If so, try cleaning the rim of the bell jar and whatever it is sealing to.
Check for small cracks, and replace any gaskets with small cracks. Also, try to have as short a tube with as large an inner diameter as possible to reduce the load for the pump.

It's hard to be certain, but everything you wrote seems consistent with the interpretation that you have "out gassed" the water. Assuming that you cannot get your hands on a better vacuum pump or seal your chamber better, you could do the experiment with alcohol instead. Alcohol has a high vapor pressure, and should boil well in your chamber. If you don't have any pure alcohol, you could use something like bourbon or even beer. Beer would be particularly interesting as I believe you would pull all the carbonation out as well (just< dissolved carbon dioxide). You could finish the experiment by letting your kids try some flat alcohol-free beer. Suitable for minors, but probably not very good.

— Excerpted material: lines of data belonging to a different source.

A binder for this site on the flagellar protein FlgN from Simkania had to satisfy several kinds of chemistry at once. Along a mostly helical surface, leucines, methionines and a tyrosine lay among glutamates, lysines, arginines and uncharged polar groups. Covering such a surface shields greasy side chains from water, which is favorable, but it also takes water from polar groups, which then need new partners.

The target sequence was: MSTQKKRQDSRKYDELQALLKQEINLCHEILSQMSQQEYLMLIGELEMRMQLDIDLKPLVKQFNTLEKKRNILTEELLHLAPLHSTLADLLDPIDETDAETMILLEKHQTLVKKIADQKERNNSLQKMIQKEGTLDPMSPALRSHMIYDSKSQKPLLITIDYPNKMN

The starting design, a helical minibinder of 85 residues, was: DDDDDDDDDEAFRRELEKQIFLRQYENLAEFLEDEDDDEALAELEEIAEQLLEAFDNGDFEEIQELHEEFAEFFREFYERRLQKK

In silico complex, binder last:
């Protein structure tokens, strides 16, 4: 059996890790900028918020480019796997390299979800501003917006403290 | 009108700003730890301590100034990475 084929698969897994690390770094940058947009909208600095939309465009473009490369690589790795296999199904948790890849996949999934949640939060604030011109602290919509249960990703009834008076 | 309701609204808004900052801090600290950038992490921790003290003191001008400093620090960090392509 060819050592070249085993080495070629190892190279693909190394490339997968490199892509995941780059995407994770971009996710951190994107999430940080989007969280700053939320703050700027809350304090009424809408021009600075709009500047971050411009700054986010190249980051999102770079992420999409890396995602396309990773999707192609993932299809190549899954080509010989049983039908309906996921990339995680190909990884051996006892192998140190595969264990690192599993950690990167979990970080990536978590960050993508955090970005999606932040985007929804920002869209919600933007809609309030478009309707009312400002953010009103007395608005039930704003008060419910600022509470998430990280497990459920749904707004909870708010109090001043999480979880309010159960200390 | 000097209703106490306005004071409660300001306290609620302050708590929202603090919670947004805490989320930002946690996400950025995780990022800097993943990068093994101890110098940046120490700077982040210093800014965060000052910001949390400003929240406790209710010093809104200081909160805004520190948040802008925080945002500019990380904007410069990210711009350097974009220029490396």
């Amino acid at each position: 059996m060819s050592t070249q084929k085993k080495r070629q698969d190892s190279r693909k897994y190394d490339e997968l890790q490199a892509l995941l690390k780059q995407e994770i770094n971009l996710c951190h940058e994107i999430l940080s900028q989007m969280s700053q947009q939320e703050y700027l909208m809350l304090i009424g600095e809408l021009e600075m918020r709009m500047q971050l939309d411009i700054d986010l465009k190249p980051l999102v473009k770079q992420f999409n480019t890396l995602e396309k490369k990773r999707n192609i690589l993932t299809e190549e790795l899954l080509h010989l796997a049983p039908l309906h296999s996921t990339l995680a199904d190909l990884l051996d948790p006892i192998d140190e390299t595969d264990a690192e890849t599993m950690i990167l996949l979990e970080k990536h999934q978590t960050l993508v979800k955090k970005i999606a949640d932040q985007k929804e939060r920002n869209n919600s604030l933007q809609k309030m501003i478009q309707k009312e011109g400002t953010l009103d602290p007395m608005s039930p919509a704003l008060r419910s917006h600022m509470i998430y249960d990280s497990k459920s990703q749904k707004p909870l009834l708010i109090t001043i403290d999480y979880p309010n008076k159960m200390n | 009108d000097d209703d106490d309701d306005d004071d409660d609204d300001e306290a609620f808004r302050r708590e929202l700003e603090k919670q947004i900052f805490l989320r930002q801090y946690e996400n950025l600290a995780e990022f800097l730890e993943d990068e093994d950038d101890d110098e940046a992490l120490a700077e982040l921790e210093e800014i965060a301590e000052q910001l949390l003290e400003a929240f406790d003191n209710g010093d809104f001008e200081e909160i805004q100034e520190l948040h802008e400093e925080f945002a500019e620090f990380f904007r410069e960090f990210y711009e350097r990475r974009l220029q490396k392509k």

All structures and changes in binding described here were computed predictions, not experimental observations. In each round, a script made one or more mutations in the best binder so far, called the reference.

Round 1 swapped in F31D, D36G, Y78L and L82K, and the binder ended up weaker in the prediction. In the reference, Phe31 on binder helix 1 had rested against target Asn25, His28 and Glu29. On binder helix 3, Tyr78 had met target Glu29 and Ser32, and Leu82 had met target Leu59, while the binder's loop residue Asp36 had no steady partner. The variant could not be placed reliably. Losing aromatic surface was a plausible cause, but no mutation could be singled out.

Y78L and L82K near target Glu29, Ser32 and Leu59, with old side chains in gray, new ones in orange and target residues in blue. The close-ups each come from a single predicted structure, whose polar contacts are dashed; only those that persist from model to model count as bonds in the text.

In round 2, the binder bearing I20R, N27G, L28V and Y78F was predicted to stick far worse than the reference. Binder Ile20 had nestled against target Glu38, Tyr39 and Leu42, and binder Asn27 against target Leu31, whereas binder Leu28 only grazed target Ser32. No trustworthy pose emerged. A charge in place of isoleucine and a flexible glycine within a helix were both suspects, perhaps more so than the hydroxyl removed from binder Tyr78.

I always use a small beaker of water. The water bubbles vigorously, and the temperature goes down, showing that boiling is really a vapor pressure phenomenon. Use more water if you want to avoid the problems of removing dissolved gases.

One thing to try is to first boil some water at 1 atm and this will remove the dissolved gases. Then try your experiment again. If you dont see the "boiling" then I think your friend is correct. You also can look up the Henry's law const for O₂ in the CRC handbook and determine the amount of oxygen that dissolves in tap water... also there will be some N₂ in there as well. And knowing the dissolved amount and using the ideal gas law you can calculate the VOLUME of oxygen bubbles that are created if you can degas the volume of water you started with. Then you can estimate the size and duration of bubbling to see if the volumes are aprroximately correct.

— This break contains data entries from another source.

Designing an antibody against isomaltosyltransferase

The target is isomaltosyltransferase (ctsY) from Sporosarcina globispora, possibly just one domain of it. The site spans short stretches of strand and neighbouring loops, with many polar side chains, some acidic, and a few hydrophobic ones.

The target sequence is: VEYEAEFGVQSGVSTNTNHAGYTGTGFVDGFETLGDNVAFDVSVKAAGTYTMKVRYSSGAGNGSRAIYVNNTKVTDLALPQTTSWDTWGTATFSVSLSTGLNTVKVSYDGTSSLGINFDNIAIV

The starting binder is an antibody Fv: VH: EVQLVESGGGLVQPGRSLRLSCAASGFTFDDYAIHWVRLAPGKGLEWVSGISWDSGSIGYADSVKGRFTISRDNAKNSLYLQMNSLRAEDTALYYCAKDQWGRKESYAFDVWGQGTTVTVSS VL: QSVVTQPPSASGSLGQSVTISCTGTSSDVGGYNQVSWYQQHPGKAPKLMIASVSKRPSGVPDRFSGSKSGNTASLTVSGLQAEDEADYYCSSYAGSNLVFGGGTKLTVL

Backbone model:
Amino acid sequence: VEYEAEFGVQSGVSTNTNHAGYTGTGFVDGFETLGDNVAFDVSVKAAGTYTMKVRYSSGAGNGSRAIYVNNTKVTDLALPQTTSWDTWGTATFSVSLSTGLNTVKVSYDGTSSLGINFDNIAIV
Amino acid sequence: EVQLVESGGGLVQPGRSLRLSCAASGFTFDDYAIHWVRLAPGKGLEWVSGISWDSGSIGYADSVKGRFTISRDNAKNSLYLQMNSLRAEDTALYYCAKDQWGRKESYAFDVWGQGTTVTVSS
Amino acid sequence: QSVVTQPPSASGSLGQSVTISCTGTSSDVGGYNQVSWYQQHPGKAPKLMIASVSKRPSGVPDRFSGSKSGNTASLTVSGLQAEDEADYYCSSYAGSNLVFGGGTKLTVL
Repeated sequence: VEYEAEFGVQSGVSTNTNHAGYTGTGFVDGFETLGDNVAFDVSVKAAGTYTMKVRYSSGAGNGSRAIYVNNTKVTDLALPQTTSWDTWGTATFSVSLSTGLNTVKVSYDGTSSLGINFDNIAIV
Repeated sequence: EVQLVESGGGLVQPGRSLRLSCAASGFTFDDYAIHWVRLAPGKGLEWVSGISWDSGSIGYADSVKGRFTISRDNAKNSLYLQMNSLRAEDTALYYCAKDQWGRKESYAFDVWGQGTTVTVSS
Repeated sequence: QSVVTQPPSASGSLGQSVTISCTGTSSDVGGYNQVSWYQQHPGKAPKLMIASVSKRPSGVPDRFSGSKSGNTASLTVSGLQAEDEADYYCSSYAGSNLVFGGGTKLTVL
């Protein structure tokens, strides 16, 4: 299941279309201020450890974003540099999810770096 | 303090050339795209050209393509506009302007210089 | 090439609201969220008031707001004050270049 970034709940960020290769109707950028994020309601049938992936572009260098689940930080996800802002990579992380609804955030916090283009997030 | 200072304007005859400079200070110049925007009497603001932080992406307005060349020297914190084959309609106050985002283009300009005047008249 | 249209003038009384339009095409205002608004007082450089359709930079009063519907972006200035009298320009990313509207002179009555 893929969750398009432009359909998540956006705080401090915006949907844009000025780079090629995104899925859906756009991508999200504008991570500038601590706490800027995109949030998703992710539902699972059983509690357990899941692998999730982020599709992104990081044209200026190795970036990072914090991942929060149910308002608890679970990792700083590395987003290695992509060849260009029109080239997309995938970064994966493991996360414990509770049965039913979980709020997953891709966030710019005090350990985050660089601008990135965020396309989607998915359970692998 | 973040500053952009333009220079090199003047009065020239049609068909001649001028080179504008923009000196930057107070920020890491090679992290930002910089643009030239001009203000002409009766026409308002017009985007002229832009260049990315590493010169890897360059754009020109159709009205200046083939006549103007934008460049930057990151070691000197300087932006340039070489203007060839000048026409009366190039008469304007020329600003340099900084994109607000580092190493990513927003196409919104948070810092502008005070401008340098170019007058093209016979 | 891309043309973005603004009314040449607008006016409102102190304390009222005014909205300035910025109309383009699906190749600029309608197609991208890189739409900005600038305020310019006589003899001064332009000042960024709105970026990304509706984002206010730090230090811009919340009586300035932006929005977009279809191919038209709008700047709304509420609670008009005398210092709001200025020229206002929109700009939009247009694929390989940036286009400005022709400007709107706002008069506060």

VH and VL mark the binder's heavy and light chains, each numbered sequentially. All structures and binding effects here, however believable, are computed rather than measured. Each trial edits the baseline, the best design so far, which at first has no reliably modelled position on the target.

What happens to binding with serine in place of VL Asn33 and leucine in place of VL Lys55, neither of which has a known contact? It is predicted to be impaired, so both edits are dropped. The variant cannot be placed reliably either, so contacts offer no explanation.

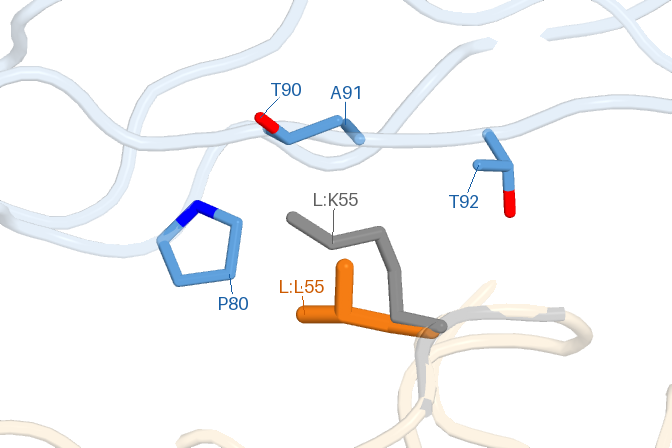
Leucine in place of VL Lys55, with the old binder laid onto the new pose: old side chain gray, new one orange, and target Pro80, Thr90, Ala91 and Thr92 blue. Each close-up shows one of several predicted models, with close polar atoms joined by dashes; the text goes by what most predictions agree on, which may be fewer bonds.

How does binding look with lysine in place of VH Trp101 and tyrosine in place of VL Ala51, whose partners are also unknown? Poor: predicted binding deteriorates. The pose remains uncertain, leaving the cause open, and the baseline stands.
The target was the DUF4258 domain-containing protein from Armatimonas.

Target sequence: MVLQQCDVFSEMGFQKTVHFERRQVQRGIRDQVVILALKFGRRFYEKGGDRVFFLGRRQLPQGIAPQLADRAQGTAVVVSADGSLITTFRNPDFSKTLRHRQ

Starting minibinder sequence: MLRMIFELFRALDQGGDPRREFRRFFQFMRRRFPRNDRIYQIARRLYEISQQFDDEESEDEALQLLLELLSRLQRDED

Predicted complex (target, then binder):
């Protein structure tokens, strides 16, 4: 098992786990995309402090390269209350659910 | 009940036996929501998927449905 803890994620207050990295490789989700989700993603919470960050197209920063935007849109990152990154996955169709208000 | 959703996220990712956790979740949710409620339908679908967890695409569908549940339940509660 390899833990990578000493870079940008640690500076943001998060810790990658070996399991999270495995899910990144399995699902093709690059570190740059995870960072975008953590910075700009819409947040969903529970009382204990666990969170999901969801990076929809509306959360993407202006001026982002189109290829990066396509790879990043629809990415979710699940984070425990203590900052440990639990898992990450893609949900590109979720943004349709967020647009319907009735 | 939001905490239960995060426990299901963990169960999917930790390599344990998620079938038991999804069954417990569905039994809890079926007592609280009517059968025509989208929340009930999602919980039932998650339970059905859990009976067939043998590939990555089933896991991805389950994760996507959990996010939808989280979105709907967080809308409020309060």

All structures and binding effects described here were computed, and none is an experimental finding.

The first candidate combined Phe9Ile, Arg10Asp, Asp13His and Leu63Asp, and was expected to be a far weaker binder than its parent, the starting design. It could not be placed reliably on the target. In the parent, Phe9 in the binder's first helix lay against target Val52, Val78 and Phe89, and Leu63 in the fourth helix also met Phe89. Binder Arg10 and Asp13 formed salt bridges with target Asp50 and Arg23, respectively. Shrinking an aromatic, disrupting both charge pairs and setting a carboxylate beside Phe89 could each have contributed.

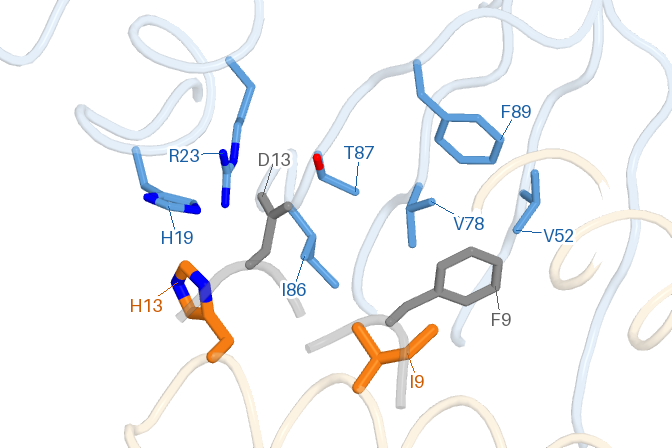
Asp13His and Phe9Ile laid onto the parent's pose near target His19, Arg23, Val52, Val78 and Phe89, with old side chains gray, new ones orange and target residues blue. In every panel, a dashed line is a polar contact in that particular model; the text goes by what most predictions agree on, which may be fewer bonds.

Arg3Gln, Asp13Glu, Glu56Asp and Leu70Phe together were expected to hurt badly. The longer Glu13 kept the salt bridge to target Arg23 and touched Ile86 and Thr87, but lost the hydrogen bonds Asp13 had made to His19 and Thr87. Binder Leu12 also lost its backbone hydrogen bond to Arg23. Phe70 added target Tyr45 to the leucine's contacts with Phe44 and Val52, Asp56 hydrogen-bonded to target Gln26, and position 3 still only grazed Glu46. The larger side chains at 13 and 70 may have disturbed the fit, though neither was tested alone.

The initial bubbling is dissolved oxygen and nitrogen in the water. Water will boil in a vacuum but in doing so it looses heat very rapidly -- limiting the boiling rate. Usually you get a limited fast sublimation. Much more satisfying is ethanol or isopropal alcohol which have a higher vapor pressure and lower melting points. (I have seen benzene freeze-- but it is now classed as a carcinogen so isn't a good choice.)
The boiling of water is more pronounced if the water is held in a large hgeat sink -- i.e. something large enough to prevent the rapid cooling. On the other hand, placing a sealed thermometer in the dish makes the demo more impressive-- but be sure it is sealed! An electronic thermistor based one will work well -- but I have seen inexpensive LCD's damaged by vacuum despite their being sealed...
This is a case where the old red alcohol type works quite well.